100.000 Jobs in Gefahr - sagt Verdi

Mit ihrer Wortmeldung gehen die Braunkohle-Gegner auf größtmögliche Distanz zu den Gewerkschaften Verdi und IG BCE, zu den Stromkonzernen, diversen Landesregierungen sowie zu weiten Teilen von SPD und CDU. Wirtschaftsminister Gabriel steht seit geraumer Zeit unter erheblichem Druck dieser Kräfte, seine Pläne für einen zusätzlichen Klimabeitrag der Elektrizitätsbranche fallenzulassen. Kanzlerin Merkel hat in der Auseinandersetzung öffentlich noch keine Position bezogen, was Gabriel ihr sehr übel nimmt.
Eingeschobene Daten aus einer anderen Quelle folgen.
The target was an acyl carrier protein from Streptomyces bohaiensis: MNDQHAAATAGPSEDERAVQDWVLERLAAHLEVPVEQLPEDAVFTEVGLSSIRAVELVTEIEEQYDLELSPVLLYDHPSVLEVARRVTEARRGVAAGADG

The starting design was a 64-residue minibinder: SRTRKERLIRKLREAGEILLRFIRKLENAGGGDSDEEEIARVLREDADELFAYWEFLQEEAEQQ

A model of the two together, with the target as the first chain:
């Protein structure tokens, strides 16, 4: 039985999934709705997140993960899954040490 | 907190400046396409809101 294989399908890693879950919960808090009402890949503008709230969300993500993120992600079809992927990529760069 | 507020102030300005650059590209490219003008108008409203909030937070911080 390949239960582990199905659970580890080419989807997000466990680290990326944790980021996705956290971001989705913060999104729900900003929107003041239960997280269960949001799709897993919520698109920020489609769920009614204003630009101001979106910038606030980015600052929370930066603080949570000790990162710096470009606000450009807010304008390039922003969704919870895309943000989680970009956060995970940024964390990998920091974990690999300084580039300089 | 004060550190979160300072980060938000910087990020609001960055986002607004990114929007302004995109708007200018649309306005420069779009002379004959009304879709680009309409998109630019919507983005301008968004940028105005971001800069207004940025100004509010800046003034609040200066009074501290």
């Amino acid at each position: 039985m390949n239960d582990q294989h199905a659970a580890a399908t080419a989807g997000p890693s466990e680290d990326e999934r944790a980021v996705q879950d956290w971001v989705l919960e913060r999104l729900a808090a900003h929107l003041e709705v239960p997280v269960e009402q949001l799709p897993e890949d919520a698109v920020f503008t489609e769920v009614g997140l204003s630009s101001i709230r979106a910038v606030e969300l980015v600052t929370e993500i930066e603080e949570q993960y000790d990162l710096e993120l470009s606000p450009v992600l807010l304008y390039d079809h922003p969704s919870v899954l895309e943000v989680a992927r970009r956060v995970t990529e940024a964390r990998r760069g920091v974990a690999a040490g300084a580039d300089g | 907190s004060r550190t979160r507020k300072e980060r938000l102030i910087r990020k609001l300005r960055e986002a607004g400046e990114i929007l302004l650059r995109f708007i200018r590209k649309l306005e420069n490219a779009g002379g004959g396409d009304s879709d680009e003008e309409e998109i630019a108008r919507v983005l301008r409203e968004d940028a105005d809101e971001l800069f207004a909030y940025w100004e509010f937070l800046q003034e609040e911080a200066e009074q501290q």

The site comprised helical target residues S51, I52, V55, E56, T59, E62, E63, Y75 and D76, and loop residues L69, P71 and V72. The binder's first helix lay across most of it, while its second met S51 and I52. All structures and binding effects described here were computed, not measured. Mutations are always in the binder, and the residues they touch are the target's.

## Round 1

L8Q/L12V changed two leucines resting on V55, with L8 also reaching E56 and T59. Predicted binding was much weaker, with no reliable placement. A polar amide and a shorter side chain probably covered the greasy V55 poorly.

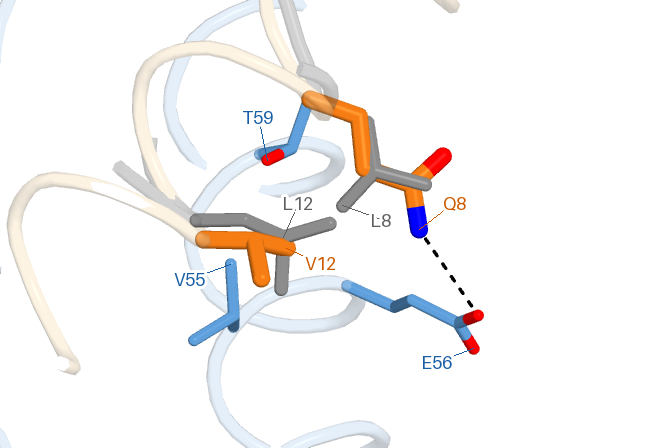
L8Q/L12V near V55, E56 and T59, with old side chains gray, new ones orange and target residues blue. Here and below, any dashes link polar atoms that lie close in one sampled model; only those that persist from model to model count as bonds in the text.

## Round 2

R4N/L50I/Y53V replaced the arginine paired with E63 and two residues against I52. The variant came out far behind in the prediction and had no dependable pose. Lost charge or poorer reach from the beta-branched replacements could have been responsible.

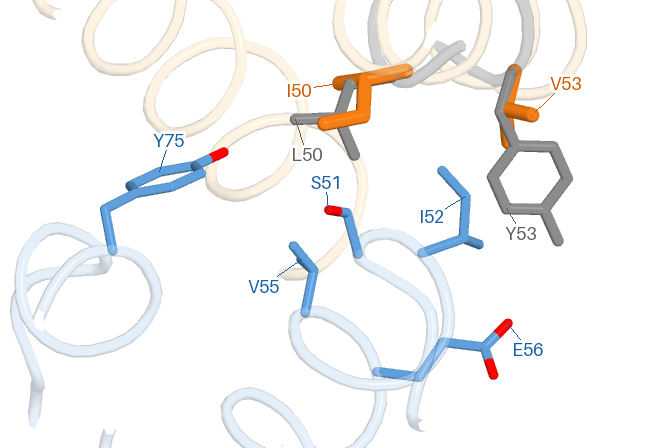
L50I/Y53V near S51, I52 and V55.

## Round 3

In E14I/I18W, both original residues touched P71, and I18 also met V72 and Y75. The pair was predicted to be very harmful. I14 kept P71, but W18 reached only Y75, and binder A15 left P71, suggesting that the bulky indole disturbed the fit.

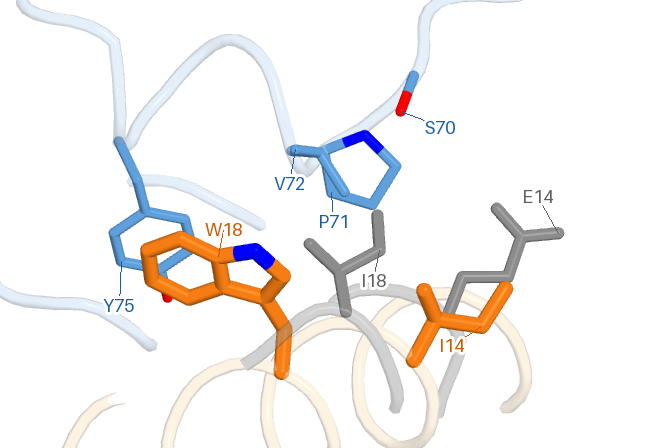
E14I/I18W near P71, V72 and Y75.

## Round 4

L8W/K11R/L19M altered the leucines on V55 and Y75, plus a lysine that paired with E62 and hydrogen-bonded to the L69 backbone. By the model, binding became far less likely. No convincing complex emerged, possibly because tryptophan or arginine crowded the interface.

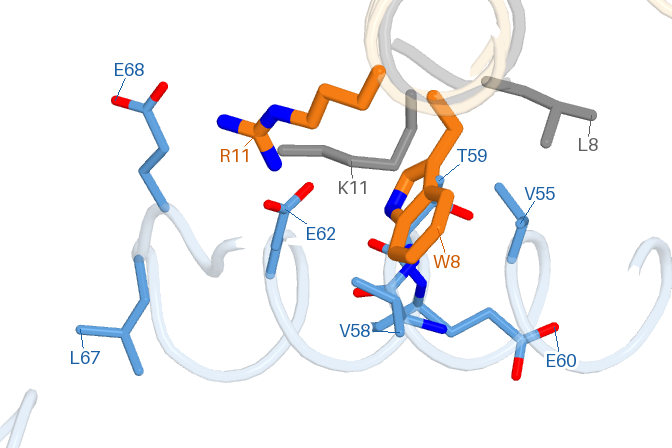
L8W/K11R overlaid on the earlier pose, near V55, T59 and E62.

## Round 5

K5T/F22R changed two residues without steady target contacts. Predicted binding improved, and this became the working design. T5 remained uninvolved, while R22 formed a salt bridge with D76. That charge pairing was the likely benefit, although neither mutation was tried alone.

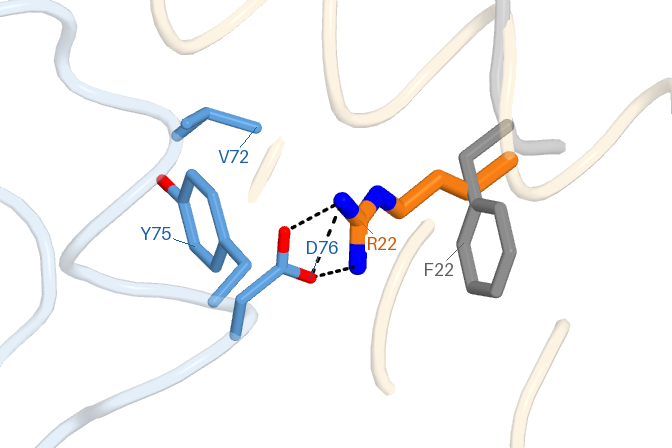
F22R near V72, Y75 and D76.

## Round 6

Der Vize-Kanzler und SPD-Chef will die Kraftwerksbetreiber verpflichten, für alte Anlagen zusätzliche Kohlendioxid-Emissionsrechte zu erwerben. Dies soll die Stromproduktion in diesen Meilern teurer und damit unrentabel machen. Die Pläne sind Teil eines ganzen Bündels von Maßnahmen, mit denen die Bundesregierung ihr selbst gestecktes Klimaziel doch noch erreichen will. Bis 2020 soll in Deutschland der Ausstoß des Klimagases Kohlendioxid um 40 Prozent unter das Niveau von 1990 gedrückt werden. Verdi-Chef Frank Bsirske warnt, dass wegen des zusätzlichen Klimabeitrags der Strombranche 100.000 Jobs verloren gehen könnten. Der Energiesektor ist in Deutschland für mehr als ein Drittel aller CO2-Emissionen verantwortlich.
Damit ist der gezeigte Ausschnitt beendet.